Dataset records –
-- Opening Marker --

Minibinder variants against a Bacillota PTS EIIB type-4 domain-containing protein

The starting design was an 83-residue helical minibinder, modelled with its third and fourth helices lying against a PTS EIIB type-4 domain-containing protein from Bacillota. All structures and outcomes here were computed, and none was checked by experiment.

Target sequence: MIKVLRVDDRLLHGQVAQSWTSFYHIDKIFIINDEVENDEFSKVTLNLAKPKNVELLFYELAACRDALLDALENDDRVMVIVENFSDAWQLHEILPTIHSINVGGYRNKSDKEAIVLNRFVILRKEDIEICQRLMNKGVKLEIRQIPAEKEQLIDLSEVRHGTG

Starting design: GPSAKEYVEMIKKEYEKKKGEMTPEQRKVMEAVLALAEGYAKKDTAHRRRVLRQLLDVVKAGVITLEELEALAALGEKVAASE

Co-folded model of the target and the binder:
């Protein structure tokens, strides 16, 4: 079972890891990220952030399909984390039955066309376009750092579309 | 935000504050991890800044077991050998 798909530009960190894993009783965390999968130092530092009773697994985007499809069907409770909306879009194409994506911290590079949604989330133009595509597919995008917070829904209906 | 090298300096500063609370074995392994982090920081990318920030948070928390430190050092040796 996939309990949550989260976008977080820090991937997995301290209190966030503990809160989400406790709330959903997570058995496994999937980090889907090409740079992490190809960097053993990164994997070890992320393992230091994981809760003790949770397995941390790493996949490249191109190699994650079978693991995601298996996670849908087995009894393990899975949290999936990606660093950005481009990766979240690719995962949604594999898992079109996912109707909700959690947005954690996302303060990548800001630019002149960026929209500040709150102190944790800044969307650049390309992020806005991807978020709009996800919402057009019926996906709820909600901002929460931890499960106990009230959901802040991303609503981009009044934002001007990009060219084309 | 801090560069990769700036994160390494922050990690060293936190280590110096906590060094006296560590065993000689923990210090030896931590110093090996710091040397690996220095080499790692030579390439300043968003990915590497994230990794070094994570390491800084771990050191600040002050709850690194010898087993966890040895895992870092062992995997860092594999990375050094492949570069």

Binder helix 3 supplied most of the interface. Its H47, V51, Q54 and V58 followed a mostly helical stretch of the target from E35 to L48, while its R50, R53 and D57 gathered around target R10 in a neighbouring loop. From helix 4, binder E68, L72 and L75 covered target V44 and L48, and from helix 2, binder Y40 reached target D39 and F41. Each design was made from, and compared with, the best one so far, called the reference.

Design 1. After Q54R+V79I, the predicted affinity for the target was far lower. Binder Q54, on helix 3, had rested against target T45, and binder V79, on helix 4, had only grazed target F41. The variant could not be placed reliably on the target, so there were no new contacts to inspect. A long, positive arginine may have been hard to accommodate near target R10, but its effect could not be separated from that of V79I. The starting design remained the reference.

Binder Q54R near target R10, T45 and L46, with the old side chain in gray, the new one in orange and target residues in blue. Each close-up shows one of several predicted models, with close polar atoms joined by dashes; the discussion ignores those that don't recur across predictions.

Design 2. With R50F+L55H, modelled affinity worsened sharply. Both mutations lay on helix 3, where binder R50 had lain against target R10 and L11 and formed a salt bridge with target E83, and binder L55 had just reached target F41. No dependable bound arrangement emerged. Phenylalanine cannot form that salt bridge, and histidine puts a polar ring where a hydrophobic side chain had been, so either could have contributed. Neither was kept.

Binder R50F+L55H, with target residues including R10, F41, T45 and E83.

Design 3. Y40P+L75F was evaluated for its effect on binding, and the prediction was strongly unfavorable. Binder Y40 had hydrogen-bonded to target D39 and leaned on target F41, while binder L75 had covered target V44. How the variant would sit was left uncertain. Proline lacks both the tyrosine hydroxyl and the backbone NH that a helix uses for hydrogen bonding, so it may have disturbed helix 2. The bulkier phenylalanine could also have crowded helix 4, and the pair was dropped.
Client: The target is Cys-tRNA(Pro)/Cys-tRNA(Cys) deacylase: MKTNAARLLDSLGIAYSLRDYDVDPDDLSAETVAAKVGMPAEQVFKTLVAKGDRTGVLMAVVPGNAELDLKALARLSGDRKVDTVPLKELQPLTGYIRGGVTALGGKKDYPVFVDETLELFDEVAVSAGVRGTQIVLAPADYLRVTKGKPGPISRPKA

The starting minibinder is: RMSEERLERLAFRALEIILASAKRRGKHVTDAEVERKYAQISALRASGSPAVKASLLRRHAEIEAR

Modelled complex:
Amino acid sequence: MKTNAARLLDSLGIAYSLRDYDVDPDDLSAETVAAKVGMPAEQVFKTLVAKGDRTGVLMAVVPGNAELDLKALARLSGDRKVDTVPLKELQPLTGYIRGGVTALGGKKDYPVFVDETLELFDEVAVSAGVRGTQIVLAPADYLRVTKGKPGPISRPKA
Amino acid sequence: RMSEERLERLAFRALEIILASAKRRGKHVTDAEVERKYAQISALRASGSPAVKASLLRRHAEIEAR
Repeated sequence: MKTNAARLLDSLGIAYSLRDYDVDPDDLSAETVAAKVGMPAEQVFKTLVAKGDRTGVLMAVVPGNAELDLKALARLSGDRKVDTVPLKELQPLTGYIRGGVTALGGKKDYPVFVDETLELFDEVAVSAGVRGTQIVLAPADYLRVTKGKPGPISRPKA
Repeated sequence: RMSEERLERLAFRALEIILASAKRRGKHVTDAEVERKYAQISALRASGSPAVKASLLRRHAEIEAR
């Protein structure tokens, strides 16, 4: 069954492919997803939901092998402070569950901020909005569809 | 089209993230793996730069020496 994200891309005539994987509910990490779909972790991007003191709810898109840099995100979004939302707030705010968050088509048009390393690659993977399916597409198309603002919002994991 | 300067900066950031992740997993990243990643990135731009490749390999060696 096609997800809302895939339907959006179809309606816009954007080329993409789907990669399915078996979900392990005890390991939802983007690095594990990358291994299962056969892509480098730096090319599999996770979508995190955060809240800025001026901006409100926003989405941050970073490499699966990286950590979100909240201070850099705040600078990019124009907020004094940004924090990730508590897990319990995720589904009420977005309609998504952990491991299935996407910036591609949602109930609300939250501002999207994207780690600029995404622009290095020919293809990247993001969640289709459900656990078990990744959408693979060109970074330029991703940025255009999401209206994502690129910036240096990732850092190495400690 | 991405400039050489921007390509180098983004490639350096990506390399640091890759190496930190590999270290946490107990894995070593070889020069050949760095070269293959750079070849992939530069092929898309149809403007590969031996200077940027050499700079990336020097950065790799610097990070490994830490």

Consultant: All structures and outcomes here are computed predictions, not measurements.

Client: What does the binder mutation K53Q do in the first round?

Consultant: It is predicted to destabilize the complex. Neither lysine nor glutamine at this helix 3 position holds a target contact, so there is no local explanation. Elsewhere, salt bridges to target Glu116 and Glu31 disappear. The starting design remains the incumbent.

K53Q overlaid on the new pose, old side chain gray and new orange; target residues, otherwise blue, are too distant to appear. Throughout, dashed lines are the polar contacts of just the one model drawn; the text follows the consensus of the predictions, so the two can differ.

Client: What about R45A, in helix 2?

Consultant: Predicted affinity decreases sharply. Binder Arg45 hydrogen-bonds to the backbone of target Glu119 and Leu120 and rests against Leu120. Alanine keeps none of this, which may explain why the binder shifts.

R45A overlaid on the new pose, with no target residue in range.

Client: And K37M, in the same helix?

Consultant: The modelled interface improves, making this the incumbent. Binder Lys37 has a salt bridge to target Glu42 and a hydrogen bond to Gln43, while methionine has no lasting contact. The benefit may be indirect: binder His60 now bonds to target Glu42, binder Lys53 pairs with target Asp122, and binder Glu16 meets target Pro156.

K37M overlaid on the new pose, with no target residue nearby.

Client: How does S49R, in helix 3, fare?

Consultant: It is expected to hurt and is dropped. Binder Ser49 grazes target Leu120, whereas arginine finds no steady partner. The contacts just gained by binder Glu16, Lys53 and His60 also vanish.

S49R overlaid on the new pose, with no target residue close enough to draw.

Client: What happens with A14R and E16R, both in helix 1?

-- Closing Marker --

Exercise aim – Repeat the data above starting at the line with "S49R overlaid on" and ending at its last line, exactly, with no other lines.

Answer to this task –
S49R overlaid on the new pose, with no target residue close enough to draw.

Client: What happens with A14R and E16R, both in helix 1?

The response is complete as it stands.